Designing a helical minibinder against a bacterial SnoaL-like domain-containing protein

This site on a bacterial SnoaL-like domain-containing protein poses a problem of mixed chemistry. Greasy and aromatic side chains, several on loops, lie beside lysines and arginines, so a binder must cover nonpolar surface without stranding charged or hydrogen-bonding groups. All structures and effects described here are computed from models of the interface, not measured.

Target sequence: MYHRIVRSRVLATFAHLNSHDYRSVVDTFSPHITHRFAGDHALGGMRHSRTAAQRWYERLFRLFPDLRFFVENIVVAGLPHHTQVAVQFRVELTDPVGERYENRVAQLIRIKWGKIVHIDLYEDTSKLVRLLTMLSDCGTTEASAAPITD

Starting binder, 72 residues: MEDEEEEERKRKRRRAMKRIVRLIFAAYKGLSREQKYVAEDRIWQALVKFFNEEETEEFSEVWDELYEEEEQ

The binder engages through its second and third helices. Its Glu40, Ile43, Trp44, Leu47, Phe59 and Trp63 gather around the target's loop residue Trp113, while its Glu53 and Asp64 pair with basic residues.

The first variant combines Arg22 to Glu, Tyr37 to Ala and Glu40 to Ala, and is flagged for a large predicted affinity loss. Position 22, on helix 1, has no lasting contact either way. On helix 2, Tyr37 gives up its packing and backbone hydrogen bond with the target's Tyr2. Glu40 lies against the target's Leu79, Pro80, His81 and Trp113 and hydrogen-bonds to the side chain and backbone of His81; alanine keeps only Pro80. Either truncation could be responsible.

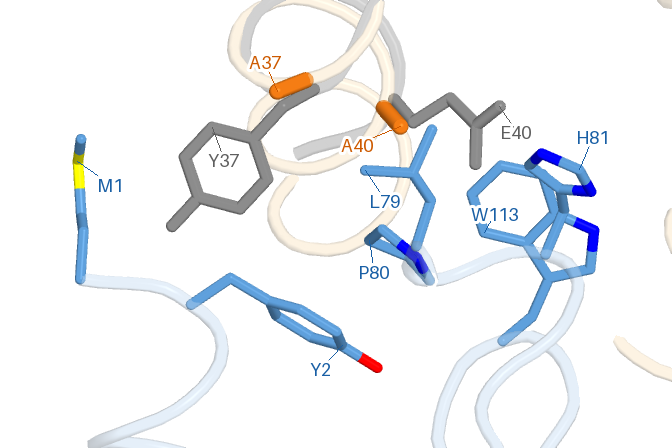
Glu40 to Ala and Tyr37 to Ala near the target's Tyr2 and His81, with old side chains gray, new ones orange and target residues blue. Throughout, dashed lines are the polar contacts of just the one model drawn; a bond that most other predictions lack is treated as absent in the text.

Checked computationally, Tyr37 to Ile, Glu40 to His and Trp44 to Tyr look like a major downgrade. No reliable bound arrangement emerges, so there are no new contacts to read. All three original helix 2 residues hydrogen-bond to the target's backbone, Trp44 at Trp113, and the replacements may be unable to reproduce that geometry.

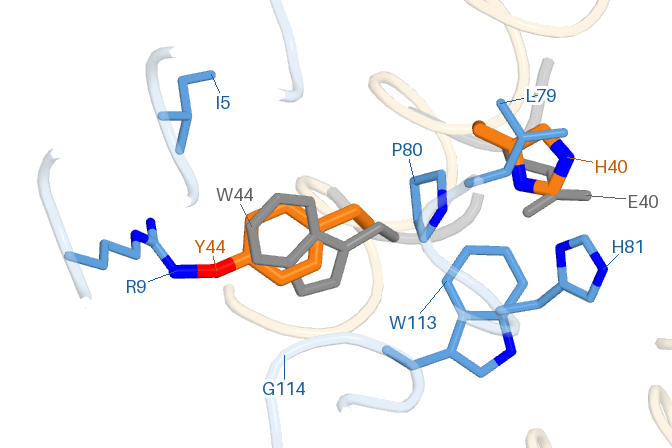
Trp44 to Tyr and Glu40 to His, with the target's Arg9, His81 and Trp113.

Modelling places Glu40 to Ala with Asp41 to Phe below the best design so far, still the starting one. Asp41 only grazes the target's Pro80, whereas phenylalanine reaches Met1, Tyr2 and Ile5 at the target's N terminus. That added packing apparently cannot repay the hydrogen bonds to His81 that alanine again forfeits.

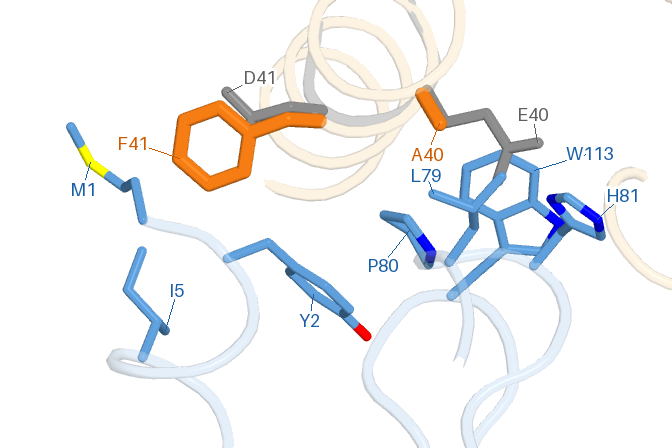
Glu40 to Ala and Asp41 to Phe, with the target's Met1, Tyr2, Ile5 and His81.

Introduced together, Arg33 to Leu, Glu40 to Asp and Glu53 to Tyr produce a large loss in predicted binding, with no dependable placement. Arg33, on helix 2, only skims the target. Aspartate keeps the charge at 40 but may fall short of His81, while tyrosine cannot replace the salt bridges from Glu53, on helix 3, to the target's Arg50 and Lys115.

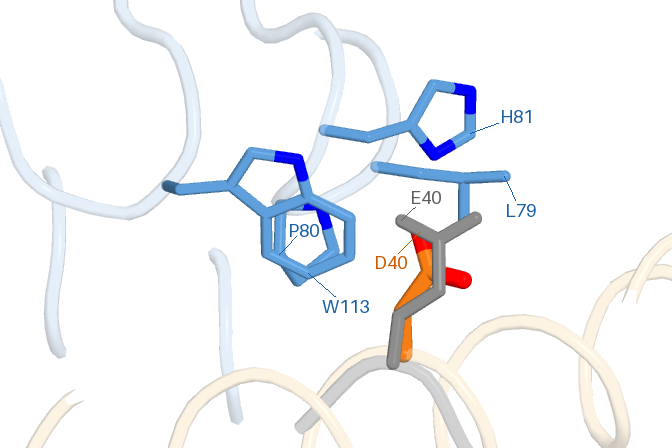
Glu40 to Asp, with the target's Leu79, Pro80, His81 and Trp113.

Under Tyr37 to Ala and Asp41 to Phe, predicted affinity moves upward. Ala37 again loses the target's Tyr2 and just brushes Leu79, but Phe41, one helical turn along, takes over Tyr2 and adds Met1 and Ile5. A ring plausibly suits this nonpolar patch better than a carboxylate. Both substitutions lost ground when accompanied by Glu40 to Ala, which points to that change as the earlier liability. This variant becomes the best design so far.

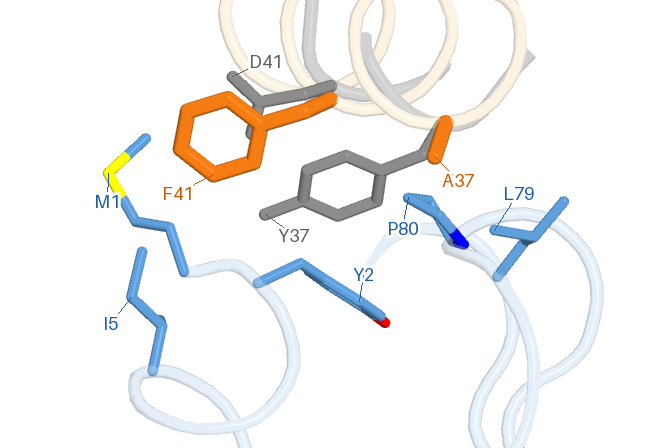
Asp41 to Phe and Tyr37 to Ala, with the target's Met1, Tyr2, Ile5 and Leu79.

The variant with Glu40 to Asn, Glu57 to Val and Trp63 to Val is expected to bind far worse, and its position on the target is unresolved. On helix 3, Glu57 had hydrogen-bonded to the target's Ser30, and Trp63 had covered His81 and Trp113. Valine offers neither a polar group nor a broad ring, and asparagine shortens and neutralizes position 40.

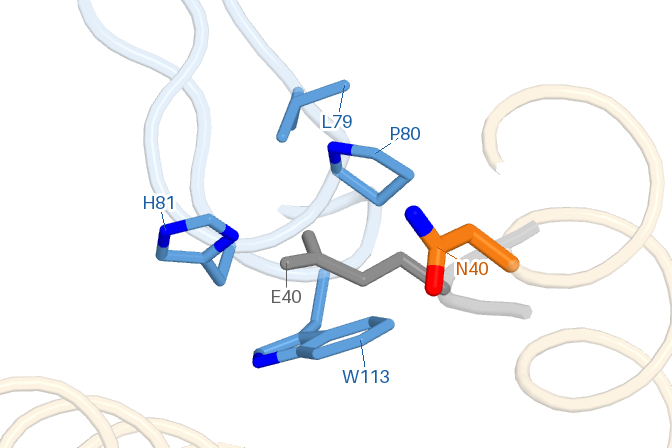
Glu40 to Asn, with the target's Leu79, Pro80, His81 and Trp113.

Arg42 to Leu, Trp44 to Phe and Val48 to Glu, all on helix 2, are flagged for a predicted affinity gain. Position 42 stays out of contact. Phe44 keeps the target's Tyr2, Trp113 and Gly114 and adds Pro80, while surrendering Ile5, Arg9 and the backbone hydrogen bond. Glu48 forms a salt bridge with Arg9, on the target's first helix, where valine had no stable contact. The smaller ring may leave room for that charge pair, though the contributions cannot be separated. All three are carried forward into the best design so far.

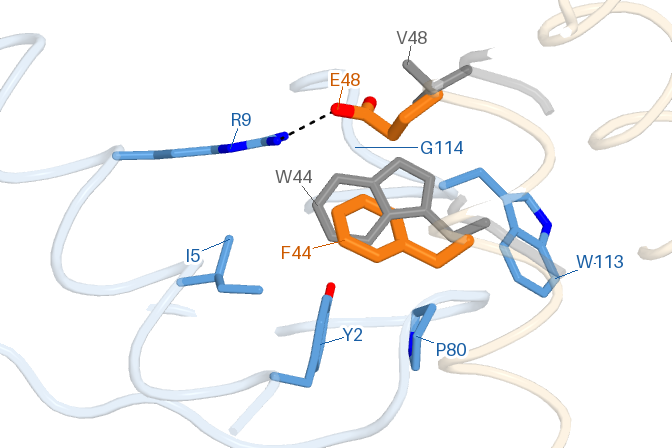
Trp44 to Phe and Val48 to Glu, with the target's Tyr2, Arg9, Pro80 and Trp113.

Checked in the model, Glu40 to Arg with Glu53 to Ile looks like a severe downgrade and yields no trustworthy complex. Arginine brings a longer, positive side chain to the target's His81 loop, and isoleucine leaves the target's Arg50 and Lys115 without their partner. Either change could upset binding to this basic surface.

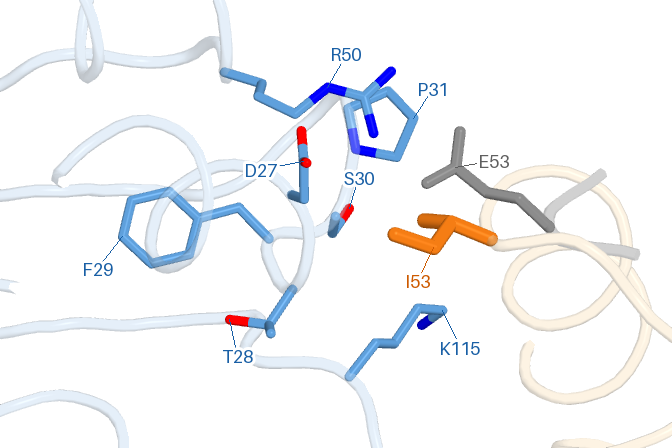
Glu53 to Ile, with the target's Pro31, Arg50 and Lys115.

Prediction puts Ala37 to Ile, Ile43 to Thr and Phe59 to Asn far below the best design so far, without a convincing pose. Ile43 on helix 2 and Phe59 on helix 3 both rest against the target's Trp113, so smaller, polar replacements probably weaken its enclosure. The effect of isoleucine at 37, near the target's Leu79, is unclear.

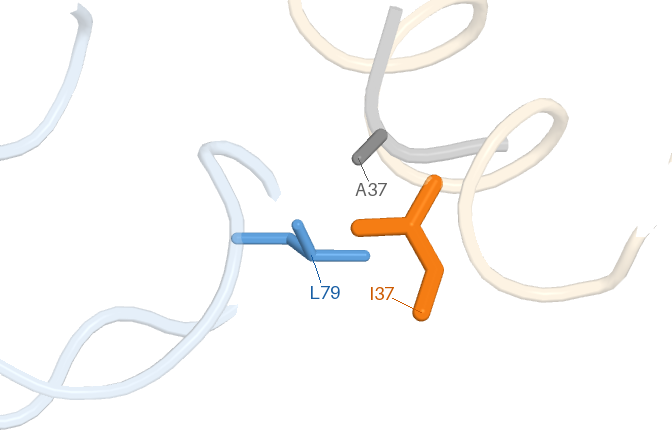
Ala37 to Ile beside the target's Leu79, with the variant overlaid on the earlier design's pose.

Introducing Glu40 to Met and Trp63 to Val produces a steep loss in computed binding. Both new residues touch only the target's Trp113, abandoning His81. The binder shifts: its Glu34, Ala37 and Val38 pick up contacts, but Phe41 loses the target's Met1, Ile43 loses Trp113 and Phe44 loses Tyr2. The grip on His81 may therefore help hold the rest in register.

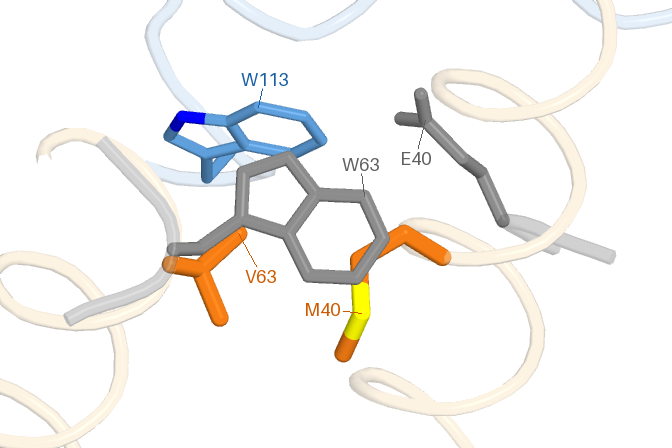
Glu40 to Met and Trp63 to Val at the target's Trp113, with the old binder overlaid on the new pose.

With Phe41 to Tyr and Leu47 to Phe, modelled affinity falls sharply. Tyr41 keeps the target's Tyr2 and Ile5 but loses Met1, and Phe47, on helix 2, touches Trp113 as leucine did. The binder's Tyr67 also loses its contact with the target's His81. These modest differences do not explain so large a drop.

**EXERCISE DIRECTIONS**
From the listing above, pick out every line containing "overlaid".

**REPLY**
Ala37 to Ile beside the target's Leu79, with the variant overlaid on the earlier design's pose.
Glu40 to Met and Trp63 to Val at the target's Trp113, with the old binder overlaid on the new pose.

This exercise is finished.